Data listing —
Segment Open

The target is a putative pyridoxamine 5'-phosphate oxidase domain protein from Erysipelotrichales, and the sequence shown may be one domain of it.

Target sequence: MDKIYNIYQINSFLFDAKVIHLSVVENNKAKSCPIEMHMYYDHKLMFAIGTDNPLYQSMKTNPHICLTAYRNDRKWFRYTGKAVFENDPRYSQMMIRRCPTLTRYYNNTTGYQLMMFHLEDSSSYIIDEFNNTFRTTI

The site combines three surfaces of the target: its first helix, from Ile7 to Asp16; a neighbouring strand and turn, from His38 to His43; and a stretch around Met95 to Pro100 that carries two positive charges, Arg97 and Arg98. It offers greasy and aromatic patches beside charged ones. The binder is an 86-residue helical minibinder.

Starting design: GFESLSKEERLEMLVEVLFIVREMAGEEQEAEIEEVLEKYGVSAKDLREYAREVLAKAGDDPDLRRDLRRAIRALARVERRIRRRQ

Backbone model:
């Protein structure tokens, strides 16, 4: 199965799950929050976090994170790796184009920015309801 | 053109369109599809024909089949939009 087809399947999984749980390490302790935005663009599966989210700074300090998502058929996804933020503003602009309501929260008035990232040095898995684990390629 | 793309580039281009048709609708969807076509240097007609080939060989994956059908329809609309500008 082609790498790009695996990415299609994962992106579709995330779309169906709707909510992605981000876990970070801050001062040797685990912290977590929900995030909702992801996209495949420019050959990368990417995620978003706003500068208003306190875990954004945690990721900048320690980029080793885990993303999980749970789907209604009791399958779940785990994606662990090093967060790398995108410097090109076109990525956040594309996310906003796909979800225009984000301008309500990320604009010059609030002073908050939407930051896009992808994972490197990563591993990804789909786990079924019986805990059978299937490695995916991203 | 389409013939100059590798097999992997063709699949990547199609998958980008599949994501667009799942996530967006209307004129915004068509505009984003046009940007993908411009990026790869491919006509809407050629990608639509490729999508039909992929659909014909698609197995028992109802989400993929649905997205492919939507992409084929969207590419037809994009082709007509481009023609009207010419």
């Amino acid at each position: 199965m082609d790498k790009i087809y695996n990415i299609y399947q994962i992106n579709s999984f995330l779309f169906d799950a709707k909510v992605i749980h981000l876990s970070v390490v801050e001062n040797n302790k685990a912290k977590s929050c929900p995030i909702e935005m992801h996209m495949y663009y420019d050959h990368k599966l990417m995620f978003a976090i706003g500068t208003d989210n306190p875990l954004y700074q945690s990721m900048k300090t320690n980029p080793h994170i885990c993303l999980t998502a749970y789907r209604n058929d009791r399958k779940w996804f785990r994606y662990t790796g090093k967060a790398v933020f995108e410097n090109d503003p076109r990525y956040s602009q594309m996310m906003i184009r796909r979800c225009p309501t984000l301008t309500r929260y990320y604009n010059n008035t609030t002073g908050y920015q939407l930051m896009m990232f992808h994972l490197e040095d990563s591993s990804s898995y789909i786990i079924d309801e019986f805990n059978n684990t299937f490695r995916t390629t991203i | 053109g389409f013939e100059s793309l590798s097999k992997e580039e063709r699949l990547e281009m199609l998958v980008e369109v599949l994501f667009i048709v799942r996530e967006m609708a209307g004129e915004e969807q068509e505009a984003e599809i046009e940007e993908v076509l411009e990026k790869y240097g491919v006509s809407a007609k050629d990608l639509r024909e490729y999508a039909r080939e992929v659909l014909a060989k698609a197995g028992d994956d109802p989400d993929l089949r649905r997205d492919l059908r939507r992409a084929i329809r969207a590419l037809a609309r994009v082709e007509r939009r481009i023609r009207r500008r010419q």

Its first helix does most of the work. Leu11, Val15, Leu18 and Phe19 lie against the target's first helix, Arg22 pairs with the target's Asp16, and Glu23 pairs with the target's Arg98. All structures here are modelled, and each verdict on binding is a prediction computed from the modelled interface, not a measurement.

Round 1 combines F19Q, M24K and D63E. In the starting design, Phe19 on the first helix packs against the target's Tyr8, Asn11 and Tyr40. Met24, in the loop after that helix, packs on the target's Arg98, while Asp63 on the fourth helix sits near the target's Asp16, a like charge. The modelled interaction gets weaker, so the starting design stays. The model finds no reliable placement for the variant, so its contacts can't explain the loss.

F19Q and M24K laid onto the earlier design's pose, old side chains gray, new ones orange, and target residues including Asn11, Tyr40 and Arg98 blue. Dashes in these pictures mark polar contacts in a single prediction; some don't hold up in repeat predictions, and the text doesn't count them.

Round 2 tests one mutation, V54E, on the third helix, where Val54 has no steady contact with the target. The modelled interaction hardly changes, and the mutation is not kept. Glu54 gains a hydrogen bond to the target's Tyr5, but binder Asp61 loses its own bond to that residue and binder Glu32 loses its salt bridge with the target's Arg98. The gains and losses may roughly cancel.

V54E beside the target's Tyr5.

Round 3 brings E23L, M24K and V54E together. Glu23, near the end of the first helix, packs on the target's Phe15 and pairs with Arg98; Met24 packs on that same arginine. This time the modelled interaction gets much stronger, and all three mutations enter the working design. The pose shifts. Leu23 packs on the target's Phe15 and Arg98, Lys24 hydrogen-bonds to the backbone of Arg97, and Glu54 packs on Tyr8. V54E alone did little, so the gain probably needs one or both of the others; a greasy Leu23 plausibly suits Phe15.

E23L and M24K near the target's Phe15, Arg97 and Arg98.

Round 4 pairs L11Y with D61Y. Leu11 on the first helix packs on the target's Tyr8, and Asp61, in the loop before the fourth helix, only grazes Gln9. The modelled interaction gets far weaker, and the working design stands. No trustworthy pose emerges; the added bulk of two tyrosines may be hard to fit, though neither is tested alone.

Segment Closed

Exercise aim —
The data is to be given again in full, with every line exact.

Response to this exercise —
The target is a putative pyridoxamine 5'-phosphate oxidase domain protein from Erysipelotrichales, and the sequence shown may be one domain of it.

Target sequence: MDKIYNIYQINSFLFDAKVIHLSVVENNKAKSCPIEMHMYYDHKLMFAIGTDNPLYQSMKTNPHICLTAYRNDRKWFRYTGKAVFENDPRYSQMMIRRCPTLTRYYNNTTGYQLMMFHLEDSSSYIIDEFNNTFRTTI

The site combines three surfaces of the target: its first helix, from Ile7 to Asp16; a neighbouring strand and turn, from His38 to His43; and a stretch around Met95 to Pro100 that carries two positive charges, Arg97 and Arg98. It offers greasy and aromatic patches beside charged ones. The binder is an 86-residue helical minibinder.

Starting design: GFESLSKEERLEMLVEVLFIVREMAGEEQEAEIEEVLEKYGVSAKDLREYAREVLAKAGDDPDLRRDLRRAIRALARVERRIRRRQ

Backbone model:
């Protein structure tokens, strides 16, 4: 199965799950929050976090994170790796184009920015309801 | 053109369109599809024909089949939009 087809399947999984749980390490302790935005663009599966989210700074300090998502058929996804933020503003602009309501929260008035990232040095898995684990390629 | 793309580039281009048709609708969807076509240097007609080939060989994956059908329809609309500008 082609790498790009695996990415299609994962992106579709995330779309169906709707909510992605981000876990970070801050001062040797685990912290977590929900995030909702992801996209495949420019050959990368990417995620978003706003500068208003306190875990954004945690990721900048320690980029080793885990993303999980749970789907209604009791399958779940785990994606662990090093967060790398995108410097090109076109990525956040594309996310906003796909979800225009984000301008309500990320604009010059609030002073908050939407930051896009992808994972490197990563591993990804789909786990079924019986805990059978299937490695995916991203 | 389409013939100059590798097999992997063709699949990547199609998958980008599949994501667009799942996530967006209307004129915004068509505009984003046009940007993908411009990026790869491919006509809407050629990608639509490729999508039909992929659909014909698609197995028992109802989400993929649905997205492919939507992409084929969207590419037809994009082709007509481009023609009207010419």
């Amino acid at each position: 199965m082609d790498k790009i087809y695996n990415i299609y399947q994962i992106n579709s999984f995330l779309f169906d799950a709707k909510v992605i749980h981000l876990s970070v390490v801050e001062n040797n302790k685990a912290k977590s929050c929900p995030i909702e935005m992801h996209m495949y663009y420019d050959h990368k599966l990417m995620f978003a976090i706003g500068t208003d989210n306190p875990l954004y700074q945690s990721m900048k300090t320690n980029p080793h994170i885990c993303l999980t998502a749970y789907r209604n058929d009791r399958k779940w996804f785990r994606y662990t790796g090093k967060a790398v933020f995108e410097n090109d503003p076109r990525y956040s602009q594309m996310m906003i184009r796909r979800c225009p309501t984000l301008t309500r929260y990320y604009n010059n008035t609030t002073g908050y920015q939407l930051m896009m990232f992808h994972l490197e040095d990563s591993s990804s898995y789909i786990i079924d309801e019986f805990n059978n684990t299937f490695r995916t390629t991203i | 053109g389409f013939e100059s793309l590798s097999k992997e580039e063709r699949l990547e281009m199609l998958v980008e369109v599949l994501f667009i048709v799942r996530e967006m609708a209307g004129e915004e969807q068509e505009a984003e599809i046009e940007e993908v076509l411009e990026k790869y240097g491919v006509s809407a007609k050629d990608l639509r024909e490729y999508a039909r080939e992929v659909l014909a060989k698609a197995g028992d994956d109802p989400d993929l089949r649905r997205d492919l059908r939507r992409a084929i329809r969207a590419l037809a609309r994009v082709e007509r939009r481009i023609r009207r500008r010419q």

Its first helix does most of the work. Leu11, Val15, Leu18 and Phe19 lie against the target's first helix, Arg22 pairs with the target's Asp16, and Glu23 pairs with the target's Arg98. All structures here are modelled, and each verdict on binding is a prediction computed from the modelled interface, not a measurement.

Round 1 combines F19Q, M24K and D63E. In the starting design, Phe19 on the first helix packs against the target's Tyr8, Asn11 and Tyr40. Met24, in the loop after that helix, packs on the target's Arg98, while Asp63 on the fourth helix sits near the target's Asp16, a like charge. The modelled interaction gets weaker, so the starting design stays. The model finds no reliable placement for the variant, so its contacts can't explain the loss.

F19Q and M24K laid onto the earlier design's pose, old side chains gray, new ones orange, and target residues including Asn11, Tyr40 and Arg98 blue. Dashes in these pictures mark polar contacts in a single prediction; some don't hold up in repeat predictions, and the text doesn't count them.

Round 2 tests one mutation, V54E, on the third helix, where Val54 has no steady contact with the target. The modelled interaction hardly changes, and the mutation is not kept. Glu54 gains a hydrogen bond to the target's Tyr5, but binder Asp61 loses its own bond to that residue and binder Glu32 loses its salt bridge with the target's Arg98. The gains and losses may roughly cancel.

V54E beside the target's Tyr5.

Round 3 brings E23L, M24K and V54E together. Glu23, near the end of the first helix, packs on the target's Phe15 and pairs with Arg98; Met24 packs on that same arginine. This time the modelled interaction gets much stronger, and all three mutations enter the working design. The pose shifts. Leu23 packs on the target's Phe15 and Arg98, Lys24 hydrogen-bonds to the backbone of Arg97, and Glu54 packs on Tyr8. V54E alone did little, so the gain probably needs one or both of the others; a greasy Leu23 plausibly suits Phe15.

E23L and M24K near the target's Phe15, Arg97 and Arg98.

Round 4 pairs L11Y with D61Y. Leu11 on the first helix packs on the target's Tyr8, and Asp61, in the loop before the fourth helix, only grazes Gln9. The modelled interaction gets far weaker, and the working design stands. No trustworthy pose emerges; the added bulk of two tyrosines may be hard to fit, though neither is tested alone.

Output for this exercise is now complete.